DPP-4 Inhibitors Don't Reduce CVD Risk in Diabetes Mellitus
ECS: DPP-4 Inhibitors Don't Reduce Cardio Risk in T2DM
For patients with type 2 diabetes, treatment with the dipeptidyl peptidase 4 (DPP-4) inhibitors saxagliptin or alogliptin is not associated with improvements in cardiovascular risk, according to two studies published online Sept. 2 in the New England Journal of Medicine to coincide with presentation at the annual European Society of Cardiology Congress, held from Aug. 31 to Sept. 4 in Amsterdam.
Benjamin M. Scirica, M.D., M.P.H., from Brigham and Women's Hospital in Boston, and colleagues randomized 16,492 patients with type 2 diabetes with a history of, or at risk for, cardiovascular events to receive saxagliptin or placebo. The primary end point was a composite of cardiovascular death, myocardial infarction, or ischemic stroke. During a median follow-up of 2.1 years, the researchers found that the primary end point event occurred in 7.3 percent of participants in the saxagliptin group and 7.2 percent of participants in the placebo group.
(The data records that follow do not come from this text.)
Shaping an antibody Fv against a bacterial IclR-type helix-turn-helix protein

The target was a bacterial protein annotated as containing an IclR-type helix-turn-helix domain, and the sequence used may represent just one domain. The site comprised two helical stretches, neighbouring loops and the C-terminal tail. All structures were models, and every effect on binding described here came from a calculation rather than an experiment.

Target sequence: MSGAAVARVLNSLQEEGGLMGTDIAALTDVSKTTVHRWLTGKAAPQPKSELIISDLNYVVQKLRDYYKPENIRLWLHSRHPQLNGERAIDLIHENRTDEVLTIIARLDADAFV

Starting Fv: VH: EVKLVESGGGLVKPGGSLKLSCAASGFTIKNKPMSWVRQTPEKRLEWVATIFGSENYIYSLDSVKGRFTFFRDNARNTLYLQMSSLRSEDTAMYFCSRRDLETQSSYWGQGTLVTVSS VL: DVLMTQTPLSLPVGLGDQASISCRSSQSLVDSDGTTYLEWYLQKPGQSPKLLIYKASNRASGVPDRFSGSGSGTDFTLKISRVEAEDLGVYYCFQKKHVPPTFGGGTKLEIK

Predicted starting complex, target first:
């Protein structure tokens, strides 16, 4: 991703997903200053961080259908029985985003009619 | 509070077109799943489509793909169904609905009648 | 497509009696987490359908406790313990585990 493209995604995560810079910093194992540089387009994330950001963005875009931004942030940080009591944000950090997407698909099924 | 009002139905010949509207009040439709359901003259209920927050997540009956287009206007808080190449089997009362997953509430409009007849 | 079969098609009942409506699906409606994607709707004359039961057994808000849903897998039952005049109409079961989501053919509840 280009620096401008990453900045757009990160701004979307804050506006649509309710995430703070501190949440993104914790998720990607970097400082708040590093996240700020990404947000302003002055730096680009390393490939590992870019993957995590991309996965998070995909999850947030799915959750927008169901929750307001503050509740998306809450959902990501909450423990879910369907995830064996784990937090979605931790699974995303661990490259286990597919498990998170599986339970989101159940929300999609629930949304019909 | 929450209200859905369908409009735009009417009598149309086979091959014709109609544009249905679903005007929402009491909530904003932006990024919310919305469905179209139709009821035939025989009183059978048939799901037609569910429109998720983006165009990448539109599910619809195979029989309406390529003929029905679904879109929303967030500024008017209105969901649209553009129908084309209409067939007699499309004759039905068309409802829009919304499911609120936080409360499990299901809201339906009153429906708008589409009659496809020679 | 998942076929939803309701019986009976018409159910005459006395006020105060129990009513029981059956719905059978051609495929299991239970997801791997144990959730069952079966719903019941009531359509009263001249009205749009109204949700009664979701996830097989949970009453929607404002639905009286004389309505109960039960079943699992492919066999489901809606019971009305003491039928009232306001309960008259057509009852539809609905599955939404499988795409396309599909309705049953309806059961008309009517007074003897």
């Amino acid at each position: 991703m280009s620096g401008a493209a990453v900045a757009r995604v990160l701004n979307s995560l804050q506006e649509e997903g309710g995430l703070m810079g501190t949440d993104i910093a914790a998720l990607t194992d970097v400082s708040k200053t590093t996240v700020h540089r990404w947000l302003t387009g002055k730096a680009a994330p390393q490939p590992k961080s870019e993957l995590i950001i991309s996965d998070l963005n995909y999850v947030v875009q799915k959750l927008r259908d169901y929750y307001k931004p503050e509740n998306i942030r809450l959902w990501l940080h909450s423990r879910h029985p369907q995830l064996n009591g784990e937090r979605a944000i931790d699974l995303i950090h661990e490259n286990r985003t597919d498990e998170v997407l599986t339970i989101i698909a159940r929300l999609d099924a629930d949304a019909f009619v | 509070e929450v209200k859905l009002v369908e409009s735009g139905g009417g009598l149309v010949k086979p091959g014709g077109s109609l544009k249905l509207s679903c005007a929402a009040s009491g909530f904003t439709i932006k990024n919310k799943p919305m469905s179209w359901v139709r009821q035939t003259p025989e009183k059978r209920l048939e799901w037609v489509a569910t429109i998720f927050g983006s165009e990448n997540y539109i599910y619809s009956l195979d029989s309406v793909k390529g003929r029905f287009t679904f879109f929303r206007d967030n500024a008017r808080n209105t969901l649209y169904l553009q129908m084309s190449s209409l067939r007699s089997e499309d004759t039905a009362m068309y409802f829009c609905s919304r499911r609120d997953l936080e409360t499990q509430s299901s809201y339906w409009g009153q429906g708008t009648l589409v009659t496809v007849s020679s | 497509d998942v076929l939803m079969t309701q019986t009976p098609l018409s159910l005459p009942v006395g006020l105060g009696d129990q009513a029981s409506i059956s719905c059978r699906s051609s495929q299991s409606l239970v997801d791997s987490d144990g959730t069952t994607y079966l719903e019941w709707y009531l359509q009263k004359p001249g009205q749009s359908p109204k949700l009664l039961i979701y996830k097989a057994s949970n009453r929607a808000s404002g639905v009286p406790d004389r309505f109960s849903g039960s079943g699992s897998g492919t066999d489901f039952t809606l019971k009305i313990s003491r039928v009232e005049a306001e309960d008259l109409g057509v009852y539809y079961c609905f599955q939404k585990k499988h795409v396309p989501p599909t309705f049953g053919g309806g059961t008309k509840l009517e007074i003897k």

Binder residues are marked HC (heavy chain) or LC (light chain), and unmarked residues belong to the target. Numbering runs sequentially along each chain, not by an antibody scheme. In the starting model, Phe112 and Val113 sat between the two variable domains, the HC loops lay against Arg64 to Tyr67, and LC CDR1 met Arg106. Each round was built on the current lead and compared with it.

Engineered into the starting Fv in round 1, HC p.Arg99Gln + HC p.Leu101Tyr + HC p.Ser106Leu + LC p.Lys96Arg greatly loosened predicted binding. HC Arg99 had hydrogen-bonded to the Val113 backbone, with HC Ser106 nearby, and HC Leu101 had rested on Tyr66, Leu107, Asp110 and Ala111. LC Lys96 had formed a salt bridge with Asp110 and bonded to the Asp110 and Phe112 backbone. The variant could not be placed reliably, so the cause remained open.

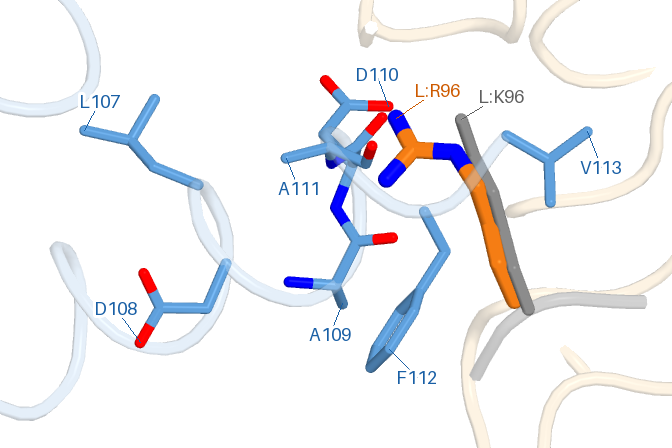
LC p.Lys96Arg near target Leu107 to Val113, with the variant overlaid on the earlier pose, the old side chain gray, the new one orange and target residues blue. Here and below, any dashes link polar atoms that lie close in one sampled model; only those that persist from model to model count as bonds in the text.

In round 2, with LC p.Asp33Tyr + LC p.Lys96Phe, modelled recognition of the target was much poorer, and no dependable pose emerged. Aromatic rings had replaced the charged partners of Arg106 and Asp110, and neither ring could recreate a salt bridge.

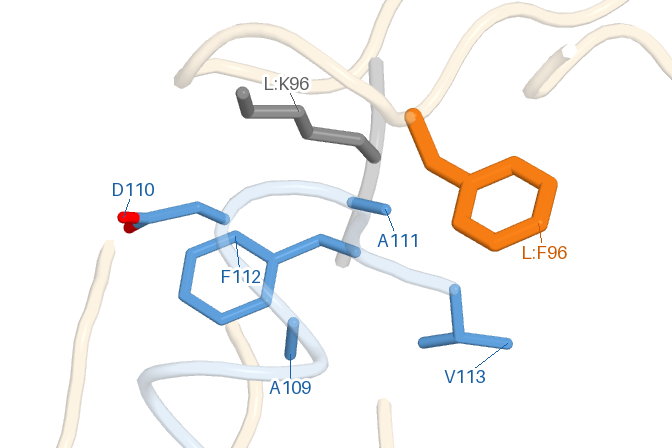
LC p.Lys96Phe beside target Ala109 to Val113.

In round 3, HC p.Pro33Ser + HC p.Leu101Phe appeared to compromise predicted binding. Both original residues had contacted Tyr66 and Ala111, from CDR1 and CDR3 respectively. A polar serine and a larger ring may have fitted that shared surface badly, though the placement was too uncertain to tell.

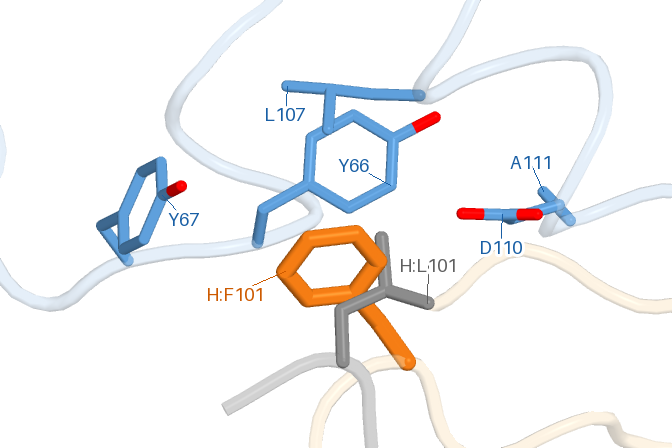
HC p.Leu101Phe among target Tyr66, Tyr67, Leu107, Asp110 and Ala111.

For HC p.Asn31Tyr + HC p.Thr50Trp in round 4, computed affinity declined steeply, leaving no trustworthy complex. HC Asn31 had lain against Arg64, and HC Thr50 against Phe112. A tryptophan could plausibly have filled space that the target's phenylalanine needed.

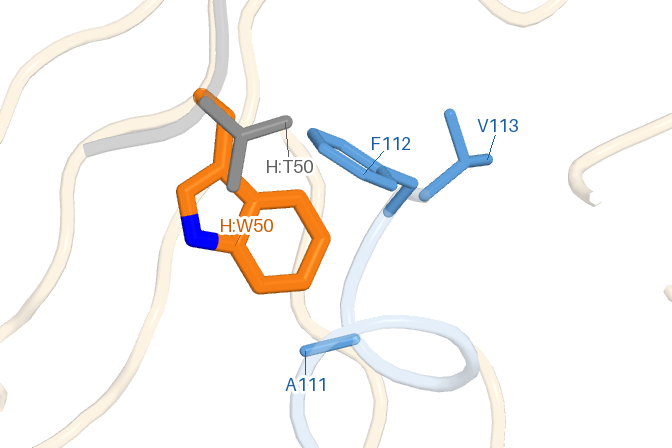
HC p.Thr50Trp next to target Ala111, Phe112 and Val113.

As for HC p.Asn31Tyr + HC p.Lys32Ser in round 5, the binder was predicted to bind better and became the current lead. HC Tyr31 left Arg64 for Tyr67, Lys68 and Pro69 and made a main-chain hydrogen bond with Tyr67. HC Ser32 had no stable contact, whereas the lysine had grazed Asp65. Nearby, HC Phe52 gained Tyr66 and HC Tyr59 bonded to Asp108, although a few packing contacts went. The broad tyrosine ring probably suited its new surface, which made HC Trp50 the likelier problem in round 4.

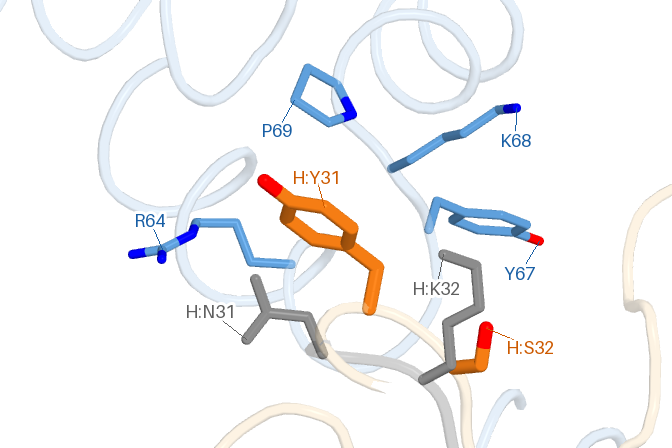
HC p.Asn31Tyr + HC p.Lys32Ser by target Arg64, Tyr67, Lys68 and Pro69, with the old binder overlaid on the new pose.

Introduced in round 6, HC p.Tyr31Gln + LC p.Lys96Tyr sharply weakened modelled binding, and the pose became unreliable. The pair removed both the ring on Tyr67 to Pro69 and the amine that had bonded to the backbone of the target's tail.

William B. White, M.D., from the University of Connecticut School of Medicine in Farmington, and colleagues randomized 5,380 patients with type 2 diabetes and either an acute myocardial infarction or unstable angina requiring hospitalization to receive alogliptin or placebo in addition to existing antihyperglycemic and cardiovascular drug therapy.
The primary end point was a composite of death from cardiovascular causes, nonfatal myocardial infarction, or nonfatal stroke. The researchers found that the primary end point occurred in 11.3 percent of patients assigned to alogliptin and 11.8 percent assigned to placebo.
"In conclusion, among patients with type 2 diabetes and a recent acute coronary syndrome, treatment with alogliptin resulted in rates of death from cardiovascular causes, nonfatal myocardial infarction, and nonfatal stroke that were similar to those with placebo," White and colleagues write.
The Scirica study was funded by AstraZeneca and Bristol-Myers Squibb. The White study was funded by Takeda Development.